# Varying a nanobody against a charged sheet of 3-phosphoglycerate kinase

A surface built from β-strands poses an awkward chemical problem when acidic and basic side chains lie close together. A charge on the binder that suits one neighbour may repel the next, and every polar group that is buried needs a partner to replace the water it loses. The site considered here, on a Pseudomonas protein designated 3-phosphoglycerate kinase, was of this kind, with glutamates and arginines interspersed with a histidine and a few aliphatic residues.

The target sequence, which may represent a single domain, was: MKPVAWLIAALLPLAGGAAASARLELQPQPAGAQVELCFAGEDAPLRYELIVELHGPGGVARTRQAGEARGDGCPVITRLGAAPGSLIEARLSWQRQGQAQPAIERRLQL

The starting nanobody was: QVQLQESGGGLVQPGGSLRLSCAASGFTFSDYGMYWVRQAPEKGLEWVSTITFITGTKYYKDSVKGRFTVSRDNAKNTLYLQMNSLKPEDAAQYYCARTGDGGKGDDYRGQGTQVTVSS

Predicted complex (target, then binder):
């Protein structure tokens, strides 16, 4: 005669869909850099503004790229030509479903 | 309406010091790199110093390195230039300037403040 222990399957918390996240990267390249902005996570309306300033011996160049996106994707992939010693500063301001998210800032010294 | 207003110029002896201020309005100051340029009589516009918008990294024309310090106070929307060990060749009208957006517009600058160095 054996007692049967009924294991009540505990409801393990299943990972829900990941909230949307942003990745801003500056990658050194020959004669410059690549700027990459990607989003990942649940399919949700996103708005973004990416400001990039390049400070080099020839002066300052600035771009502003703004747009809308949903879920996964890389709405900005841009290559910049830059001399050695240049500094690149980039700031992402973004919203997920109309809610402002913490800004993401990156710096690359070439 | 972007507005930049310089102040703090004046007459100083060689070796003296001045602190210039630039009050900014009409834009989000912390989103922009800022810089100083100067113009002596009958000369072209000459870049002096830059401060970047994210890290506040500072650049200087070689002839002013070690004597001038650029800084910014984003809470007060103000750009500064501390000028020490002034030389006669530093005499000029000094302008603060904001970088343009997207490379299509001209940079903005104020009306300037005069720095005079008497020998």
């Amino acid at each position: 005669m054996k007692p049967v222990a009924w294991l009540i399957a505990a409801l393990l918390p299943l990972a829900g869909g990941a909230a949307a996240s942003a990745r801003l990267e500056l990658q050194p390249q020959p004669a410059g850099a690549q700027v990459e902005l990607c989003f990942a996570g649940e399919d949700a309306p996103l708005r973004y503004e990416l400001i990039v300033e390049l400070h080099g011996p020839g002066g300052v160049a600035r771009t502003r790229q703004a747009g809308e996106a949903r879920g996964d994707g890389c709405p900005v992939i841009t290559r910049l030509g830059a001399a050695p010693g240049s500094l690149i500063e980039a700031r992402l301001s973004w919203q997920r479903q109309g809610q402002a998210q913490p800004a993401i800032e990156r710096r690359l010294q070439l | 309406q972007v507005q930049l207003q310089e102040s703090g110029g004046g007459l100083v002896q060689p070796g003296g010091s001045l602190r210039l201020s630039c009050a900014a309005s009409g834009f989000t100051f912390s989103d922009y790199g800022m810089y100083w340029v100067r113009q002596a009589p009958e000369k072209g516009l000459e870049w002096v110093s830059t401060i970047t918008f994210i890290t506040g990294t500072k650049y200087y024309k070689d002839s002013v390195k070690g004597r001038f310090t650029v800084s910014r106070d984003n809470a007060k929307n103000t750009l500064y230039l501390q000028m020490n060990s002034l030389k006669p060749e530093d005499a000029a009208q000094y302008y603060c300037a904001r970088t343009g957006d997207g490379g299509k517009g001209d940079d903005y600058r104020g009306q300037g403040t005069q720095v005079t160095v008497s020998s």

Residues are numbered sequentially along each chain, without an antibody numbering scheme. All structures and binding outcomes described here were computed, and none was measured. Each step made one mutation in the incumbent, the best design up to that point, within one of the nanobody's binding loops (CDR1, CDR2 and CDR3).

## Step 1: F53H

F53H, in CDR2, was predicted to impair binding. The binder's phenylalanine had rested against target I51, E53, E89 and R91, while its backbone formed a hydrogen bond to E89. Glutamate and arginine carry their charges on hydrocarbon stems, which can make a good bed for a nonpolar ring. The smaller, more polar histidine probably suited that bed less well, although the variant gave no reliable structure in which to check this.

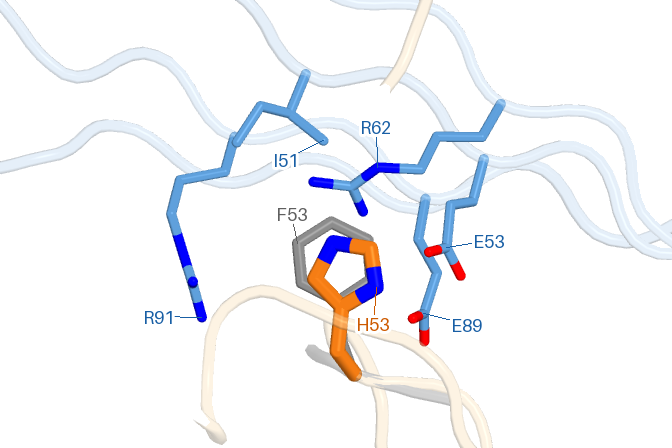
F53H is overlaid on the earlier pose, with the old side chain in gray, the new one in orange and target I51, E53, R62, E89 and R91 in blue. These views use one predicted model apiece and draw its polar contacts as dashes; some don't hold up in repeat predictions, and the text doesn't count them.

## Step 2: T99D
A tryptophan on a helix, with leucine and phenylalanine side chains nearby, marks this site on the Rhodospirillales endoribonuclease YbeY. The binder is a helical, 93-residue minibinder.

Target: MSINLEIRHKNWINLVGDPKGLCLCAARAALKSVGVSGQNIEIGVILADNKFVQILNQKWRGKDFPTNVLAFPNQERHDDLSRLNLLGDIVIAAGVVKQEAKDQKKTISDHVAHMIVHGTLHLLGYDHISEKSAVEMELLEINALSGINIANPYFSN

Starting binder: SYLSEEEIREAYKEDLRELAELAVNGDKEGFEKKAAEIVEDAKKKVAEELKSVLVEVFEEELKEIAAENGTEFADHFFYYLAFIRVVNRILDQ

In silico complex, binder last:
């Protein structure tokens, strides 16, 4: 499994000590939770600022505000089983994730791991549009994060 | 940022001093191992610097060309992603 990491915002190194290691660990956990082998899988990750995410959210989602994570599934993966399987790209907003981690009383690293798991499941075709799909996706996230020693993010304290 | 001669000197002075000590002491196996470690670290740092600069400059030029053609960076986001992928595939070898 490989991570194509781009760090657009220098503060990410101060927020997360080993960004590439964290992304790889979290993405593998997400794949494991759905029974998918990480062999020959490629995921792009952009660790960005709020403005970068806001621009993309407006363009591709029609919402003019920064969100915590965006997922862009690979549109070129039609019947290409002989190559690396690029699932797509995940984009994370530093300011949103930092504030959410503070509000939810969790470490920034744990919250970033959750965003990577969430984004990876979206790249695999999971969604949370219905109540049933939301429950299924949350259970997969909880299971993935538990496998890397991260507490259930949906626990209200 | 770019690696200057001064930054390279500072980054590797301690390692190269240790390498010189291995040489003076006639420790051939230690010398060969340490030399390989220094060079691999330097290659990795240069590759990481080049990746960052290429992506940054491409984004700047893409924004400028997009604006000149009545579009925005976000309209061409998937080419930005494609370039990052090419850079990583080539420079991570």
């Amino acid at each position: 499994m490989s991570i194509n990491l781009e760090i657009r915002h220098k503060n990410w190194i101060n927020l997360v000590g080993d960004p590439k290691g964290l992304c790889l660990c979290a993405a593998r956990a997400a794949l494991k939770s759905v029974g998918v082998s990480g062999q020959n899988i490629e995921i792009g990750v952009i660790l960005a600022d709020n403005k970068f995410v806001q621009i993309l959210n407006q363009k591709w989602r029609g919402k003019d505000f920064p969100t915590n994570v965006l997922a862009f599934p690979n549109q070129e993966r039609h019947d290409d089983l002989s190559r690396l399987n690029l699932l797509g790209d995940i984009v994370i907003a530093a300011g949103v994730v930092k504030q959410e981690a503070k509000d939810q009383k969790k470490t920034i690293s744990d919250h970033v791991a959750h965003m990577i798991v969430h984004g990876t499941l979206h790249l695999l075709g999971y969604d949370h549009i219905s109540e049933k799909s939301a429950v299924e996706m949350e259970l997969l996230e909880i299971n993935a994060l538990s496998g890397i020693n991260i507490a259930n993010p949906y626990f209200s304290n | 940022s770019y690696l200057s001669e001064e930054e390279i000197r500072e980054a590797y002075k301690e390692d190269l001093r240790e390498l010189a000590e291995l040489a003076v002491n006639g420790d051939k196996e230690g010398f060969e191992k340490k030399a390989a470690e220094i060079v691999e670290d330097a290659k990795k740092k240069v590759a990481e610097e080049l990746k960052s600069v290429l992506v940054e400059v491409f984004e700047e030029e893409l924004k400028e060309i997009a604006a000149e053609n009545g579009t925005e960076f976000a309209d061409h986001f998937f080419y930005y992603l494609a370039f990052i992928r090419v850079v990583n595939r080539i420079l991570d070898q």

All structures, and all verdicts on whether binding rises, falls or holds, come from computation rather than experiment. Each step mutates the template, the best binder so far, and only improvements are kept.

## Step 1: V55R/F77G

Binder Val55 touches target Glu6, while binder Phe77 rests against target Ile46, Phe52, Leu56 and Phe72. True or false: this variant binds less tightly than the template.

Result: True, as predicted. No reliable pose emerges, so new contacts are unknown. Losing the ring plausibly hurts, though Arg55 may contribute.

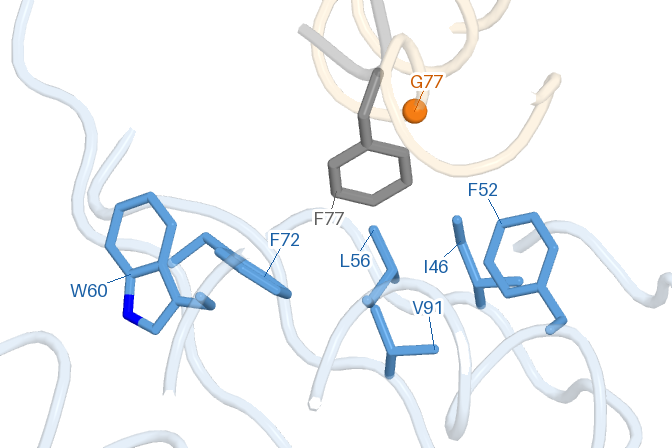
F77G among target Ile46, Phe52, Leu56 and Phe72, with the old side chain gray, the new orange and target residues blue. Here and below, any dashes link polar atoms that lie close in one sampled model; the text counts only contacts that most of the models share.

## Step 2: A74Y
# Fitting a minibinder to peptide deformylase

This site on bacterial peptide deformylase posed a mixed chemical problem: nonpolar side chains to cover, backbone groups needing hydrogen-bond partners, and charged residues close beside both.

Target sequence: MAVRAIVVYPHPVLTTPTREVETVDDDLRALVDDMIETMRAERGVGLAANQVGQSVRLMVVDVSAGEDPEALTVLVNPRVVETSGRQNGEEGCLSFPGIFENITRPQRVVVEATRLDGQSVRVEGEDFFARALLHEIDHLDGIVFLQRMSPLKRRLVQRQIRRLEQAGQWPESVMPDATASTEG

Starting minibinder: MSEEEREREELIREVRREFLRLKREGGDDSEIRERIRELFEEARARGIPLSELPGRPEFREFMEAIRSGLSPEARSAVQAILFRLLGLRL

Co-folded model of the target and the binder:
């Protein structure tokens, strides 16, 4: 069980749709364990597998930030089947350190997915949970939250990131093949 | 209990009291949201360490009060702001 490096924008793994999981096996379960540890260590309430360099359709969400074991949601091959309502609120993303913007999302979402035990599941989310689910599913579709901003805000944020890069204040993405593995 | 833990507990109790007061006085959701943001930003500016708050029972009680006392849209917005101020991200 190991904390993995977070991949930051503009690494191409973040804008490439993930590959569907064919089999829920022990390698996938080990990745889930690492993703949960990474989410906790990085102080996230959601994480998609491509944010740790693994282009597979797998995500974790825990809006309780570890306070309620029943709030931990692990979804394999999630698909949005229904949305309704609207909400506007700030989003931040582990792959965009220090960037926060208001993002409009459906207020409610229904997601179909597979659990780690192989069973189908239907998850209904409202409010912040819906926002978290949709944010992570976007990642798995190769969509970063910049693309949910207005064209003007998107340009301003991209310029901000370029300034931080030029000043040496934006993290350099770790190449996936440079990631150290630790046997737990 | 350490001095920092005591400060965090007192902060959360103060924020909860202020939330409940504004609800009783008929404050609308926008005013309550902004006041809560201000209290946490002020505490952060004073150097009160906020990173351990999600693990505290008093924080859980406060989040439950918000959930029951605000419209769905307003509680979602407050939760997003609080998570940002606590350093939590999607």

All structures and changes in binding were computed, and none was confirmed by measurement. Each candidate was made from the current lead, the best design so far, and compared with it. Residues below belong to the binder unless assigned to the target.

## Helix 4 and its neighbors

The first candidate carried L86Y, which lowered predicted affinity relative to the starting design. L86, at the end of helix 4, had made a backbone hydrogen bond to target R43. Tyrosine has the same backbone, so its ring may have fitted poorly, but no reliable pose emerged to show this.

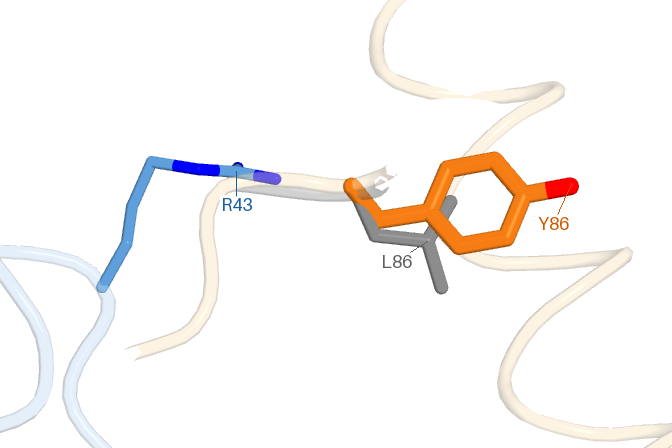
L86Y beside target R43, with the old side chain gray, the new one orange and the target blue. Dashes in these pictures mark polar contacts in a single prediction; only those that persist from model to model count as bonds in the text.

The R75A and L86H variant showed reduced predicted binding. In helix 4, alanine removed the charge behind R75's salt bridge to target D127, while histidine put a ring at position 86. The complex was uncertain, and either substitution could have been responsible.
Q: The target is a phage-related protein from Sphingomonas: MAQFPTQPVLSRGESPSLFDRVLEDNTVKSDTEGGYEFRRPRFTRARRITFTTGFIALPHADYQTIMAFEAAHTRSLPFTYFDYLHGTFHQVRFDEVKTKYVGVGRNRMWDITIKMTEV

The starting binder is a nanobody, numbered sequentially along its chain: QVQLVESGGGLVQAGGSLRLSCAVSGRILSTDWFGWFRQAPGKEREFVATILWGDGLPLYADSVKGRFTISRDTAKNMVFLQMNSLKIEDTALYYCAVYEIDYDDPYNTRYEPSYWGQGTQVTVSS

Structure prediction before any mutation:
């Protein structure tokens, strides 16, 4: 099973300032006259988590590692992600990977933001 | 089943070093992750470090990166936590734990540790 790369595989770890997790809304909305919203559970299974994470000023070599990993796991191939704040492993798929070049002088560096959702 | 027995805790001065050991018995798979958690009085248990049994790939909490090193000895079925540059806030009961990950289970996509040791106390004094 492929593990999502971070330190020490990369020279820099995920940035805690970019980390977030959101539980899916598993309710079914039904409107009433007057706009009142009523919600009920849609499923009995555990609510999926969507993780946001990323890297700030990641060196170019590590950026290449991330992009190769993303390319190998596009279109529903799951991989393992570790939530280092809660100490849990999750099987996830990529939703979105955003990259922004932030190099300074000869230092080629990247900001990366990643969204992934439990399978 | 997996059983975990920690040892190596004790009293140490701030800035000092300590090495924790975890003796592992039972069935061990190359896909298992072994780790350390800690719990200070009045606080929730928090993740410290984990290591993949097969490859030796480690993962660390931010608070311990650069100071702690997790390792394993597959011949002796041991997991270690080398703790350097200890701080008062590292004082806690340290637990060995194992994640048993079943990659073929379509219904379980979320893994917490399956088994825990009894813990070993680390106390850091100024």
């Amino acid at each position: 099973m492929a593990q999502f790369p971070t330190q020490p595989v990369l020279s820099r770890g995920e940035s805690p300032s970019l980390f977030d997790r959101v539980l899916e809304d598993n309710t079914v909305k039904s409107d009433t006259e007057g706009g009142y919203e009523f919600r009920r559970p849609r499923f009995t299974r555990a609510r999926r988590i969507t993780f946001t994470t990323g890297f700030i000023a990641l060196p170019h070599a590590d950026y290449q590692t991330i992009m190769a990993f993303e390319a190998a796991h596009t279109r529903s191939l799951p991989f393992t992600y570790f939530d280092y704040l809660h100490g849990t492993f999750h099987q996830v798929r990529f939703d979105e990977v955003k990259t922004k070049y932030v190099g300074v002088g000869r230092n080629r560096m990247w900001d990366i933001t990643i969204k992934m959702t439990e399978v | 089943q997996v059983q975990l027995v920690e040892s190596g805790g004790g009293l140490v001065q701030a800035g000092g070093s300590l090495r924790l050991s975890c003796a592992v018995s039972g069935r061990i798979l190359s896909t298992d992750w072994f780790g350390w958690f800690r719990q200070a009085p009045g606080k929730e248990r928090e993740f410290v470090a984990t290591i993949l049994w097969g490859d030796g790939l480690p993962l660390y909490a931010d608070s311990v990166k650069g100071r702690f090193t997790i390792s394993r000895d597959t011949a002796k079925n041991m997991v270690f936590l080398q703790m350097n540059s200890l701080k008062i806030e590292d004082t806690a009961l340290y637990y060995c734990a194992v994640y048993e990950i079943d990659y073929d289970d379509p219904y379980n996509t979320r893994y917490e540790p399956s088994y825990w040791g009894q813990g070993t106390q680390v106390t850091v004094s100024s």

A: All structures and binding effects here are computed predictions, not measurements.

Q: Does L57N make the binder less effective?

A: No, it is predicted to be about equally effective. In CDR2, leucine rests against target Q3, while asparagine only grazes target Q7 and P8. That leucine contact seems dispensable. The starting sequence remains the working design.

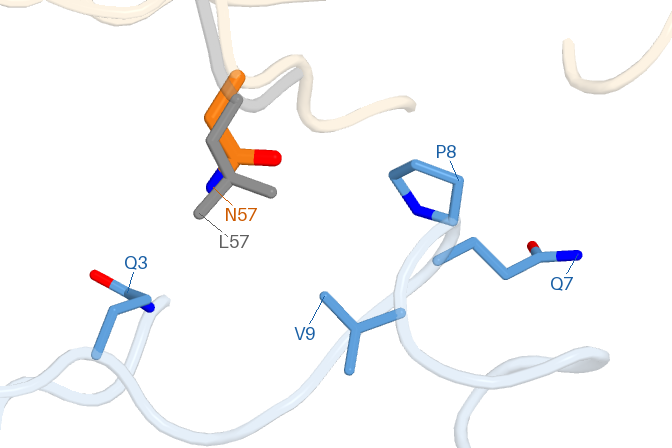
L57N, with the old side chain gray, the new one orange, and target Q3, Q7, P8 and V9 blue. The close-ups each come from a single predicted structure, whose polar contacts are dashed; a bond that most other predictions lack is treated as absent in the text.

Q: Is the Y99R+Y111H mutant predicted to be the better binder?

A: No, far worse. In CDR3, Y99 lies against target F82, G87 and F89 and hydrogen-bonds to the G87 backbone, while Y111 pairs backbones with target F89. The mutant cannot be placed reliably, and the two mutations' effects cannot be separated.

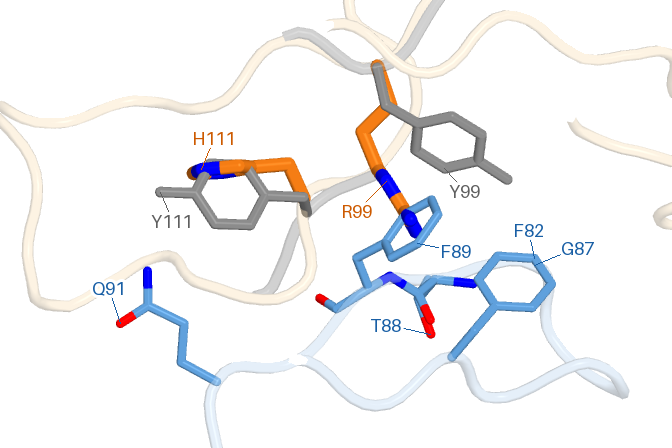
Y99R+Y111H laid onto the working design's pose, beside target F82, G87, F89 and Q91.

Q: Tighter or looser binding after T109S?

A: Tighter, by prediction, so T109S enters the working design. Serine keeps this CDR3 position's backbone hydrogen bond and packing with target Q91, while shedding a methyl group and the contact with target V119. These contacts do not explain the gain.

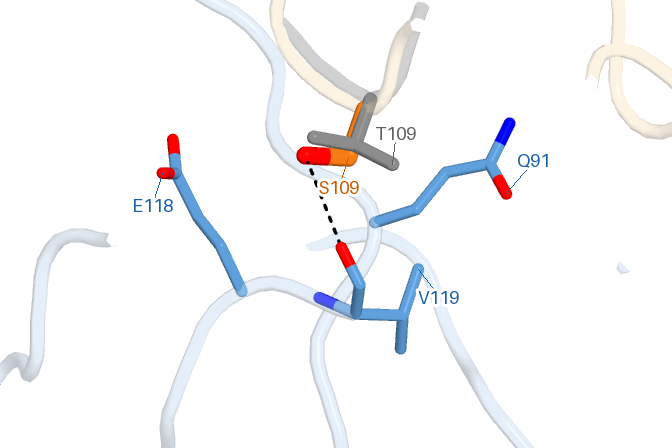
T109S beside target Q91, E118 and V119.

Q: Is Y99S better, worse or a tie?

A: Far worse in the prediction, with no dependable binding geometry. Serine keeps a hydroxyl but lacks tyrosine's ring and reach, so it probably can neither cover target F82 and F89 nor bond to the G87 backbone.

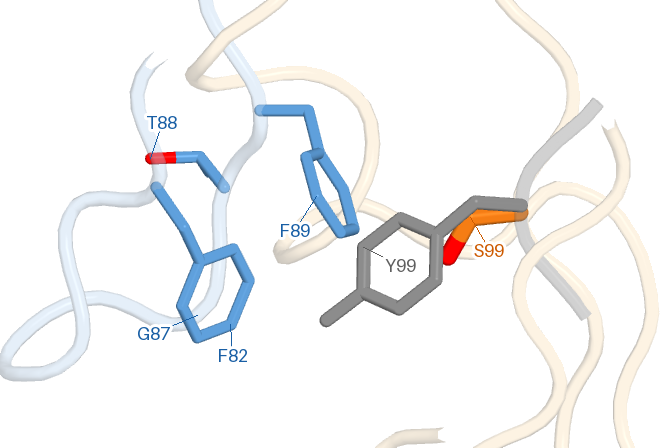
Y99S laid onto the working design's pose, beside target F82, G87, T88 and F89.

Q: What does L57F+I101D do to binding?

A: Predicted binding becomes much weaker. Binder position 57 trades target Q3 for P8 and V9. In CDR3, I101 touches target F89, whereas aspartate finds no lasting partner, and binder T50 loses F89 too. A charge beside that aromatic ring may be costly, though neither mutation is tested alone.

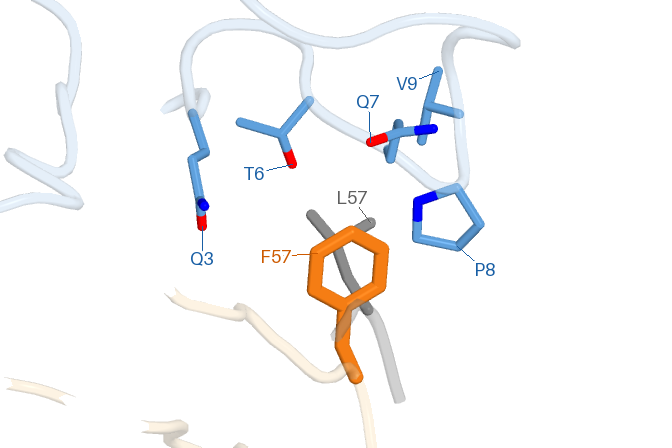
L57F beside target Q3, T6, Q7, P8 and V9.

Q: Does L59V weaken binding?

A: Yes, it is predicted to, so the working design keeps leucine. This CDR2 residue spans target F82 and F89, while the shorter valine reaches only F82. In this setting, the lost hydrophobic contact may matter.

▶ **Task details**
With pictures excluded, reproduce exactly the lines above from the one containing "All structures and changes" down to the one containing "Structure prediction before", those two included.

▶ **Reply to the exercise**
All structures and changes in binding were computed, and none was confirmed by measurement. Each candidate was made from the current lead, the best design so far, and compared with it. Residues below belong to the binder unless assigned to the target.

## Helix 4 and its neighbors

The first candidate carried L86Y, which lowered predicted affinity relative to the starting design. L86, at the end of helix 4, had made a backbone hydrogen bond to target R43. Tyrosine has the same backbone, so its ring may have fitted poorly, but no reliable pose emerged to show this.

L86Y beside target R43, with the old side chain gray, the new one orange and the target blue. Dashes in these pictures mark polar contacts in a single prediction; only those that persist from model to model count as bonds in the text.

The R75A and L86H variant showed reduced predicted binding. In helix 4, alanine removed the charge behind R75's salt bridge to target D127, while histidine put a ring at position 86. The complex was uncertain, and either substitution could have been responsible.
Q: The target is a phage-related protein from Sphingomonas: MAQFPTQPVLSRGESPSLFDRVLEDNTVKSDTEGGYEFRRPRFTRARRITFTTGFIALPHADYQTIMAFEAAHTRSLPFTYFDYLHGTFHQVRFDEVKTKYVGVGRNRMWDITIKMTEV

The starting binder is a nanobody, numbered sequentially along its chain: QVQLVESGGGLVQAGGSLRLSCAVSGRILSTDWFGWFRQAPGKEREFVATILWGDGLPLYADSVKGRFTISRDTAKNMVFLQMNSLKIEDTALYYCAVYEIDYDDPYNTRYEPSYWGQGTQVTVSS

Structure prediction before any mutation:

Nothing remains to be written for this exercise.